Em Nova York, em junho de 1979, Wojnarowicz fez uma máscara a partir de um retrato de Rimbaud fotocopiado e posou para sua câmera com amigos usando-a em sites reconhecíveis de Nova York. Ele enviou muitas dessas fotos para Delage. Ele também compôs uma colagem, situando uma famosa imagem fotográfica de Genet de Brassaï em uma igreja bombardeada e colocando acima do altar uma imagem de Jesus se injetando com uma seringa. (Uma litografia dele aparece no show.)

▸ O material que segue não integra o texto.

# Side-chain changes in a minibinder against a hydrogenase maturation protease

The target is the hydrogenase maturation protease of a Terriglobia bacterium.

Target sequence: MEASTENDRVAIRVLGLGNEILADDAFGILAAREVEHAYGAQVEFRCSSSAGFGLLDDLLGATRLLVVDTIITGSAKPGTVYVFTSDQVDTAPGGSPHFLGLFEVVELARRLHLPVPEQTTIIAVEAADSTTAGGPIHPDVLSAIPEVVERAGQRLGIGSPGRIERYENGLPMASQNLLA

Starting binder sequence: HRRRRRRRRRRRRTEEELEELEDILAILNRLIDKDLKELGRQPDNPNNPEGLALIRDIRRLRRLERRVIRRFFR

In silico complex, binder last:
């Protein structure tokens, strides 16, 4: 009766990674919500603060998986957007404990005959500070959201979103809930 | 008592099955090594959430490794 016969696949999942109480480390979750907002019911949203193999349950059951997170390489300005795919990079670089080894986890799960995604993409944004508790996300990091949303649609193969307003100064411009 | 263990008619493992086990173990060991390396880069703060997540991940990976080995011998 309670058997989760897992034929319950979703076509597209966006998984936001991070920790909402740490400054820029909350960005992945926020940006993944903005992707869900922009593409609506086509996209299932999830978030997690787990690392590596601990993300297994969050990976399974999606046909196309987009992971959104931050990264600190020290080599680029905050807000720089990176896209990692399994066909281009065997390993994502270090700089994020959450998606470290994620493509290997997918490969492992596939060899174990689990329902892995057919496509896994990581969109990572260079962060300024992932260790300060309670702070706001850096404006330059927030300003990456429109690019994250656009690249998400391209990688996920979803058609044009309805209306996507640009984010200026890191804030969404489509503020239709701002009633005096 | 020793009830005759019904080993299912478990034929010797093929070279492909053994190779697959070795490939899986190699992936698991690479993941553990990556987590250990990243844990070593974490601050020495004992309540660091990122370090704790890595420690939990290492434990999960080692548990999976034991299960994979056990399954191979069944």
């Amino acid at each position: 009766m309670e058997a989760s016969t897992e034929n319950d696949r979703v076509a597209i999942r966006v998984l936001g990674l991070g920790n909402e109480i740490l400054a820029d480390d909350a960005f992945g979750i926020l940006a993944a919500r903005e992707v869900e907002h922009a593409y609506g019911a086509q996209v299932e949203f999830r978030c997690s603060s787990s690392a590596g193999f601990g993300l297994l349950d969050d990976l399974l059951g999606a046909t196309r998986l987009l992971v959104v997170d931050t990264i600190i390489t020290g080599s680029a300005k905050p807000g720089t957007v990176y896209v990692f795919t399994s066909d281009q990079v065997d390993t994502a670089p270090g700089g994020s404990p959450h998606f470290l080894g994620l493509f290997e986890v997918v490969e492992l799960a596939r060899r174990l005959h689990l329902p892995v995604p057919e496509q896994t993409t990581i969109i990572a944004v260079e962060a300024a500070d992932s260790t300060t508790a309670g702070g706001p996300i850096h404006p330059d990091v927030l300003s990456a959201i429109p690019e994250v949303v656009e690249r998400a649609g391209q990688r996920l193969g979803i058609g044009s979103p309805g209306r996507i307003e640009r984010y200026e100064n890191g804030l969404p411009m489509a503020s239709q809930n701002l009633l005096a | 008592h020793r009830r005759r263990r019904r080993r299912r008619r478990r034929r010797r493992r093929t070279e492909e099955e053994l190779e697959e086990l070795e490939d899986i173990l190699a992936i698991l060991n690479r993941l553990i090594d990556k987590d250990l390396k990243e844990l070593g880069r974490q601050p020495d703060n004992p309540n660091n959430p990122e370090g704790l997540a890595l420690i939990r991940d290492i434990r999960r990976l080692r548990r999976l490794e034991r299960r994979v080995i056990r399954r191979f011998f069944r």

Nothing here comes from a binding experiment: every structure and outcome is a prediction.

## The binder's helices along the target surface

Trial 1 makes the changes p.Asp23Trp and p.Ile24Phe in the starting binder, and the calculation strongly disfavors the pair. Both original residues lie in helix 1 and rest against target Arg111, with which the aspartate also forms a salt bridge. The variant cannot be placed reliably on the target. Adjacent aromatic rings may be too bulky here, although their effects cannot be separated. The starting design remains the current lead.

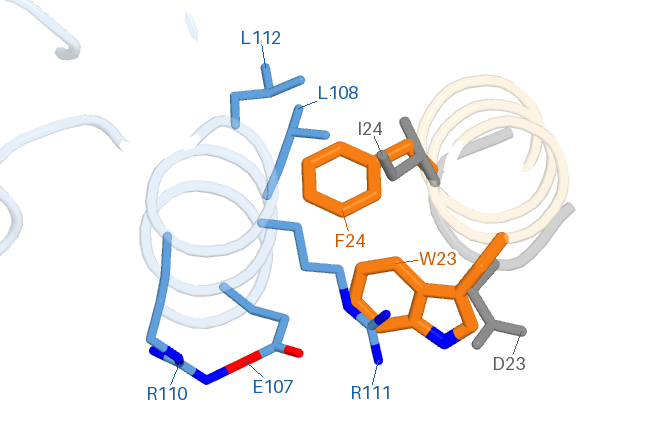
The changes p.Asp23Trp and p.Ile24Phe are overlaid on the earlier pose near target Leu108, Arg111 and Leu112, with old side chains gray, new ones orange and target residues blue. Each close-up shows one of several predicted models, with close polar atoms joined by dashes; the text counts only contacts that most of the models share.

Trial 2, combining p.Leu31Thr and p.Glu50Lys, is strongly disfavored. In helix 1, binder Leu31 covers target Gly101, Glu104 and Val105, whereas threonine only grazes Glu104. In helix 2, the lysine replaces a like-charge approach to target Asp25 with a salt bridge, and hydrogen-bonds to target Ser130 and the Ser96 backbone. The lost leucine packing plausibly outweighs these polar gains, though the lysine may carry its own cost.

Nos anos seguintes, Delage fez várias viagens a Nova York e Wojnarowicz o visitou em Paris. Wojnarowicz posou Delage usando a máscara Rimbaud na Times Square e em Coney Island, e depois em Paris perto da Torre Eiffel. Delage também o acompanhou em incursões noturnas, enquanto Wojnarowicz pintava com spray seu estêncil de uma casa em chamas nas paredes do Bowery.
Quando estavam separados, as cartas de Wojnarowicz (as de Delage não sobreviveram) contêm declarações de amor estranhamente efusivas que, observou Carr, ele não fez durante seu relacionamento posterior com Rauffenbart. Em junho de 1980, Wojnarowicz enviou oito cartões-postais em sequência, um por dia, que soletravam, em letras caprichosas e elegantes, desenhadas à mão, “J’aime toi” — ou “eu te amo”, em francês não gramatical. “Pequenas coisas como essa fizeram a sensação muito forte”, disse Delage.
O caso terminou abruptamente em maio de 1982. Delage aponta duas razões para a separação. Em parte, era a separação geográfica, que dificultava a manutenção do vínculo. “Ele estava trabalhando muito duro em Nova York e estava viajando muito”, disse Delage. Mas a causa imediata foi a admissão de Delage, quando estava prestes a embarcar no voo de volta a Paris, que havia dormido com um amigo de Wojnarowicz que o havia visitado lá. Escrevendo para ele três semanas depois, Wojnarowicz disse que isso era uma traição que “me fez examinar qual é o nosso relacionamento”. A amizade perdurou, mas o romance acabou.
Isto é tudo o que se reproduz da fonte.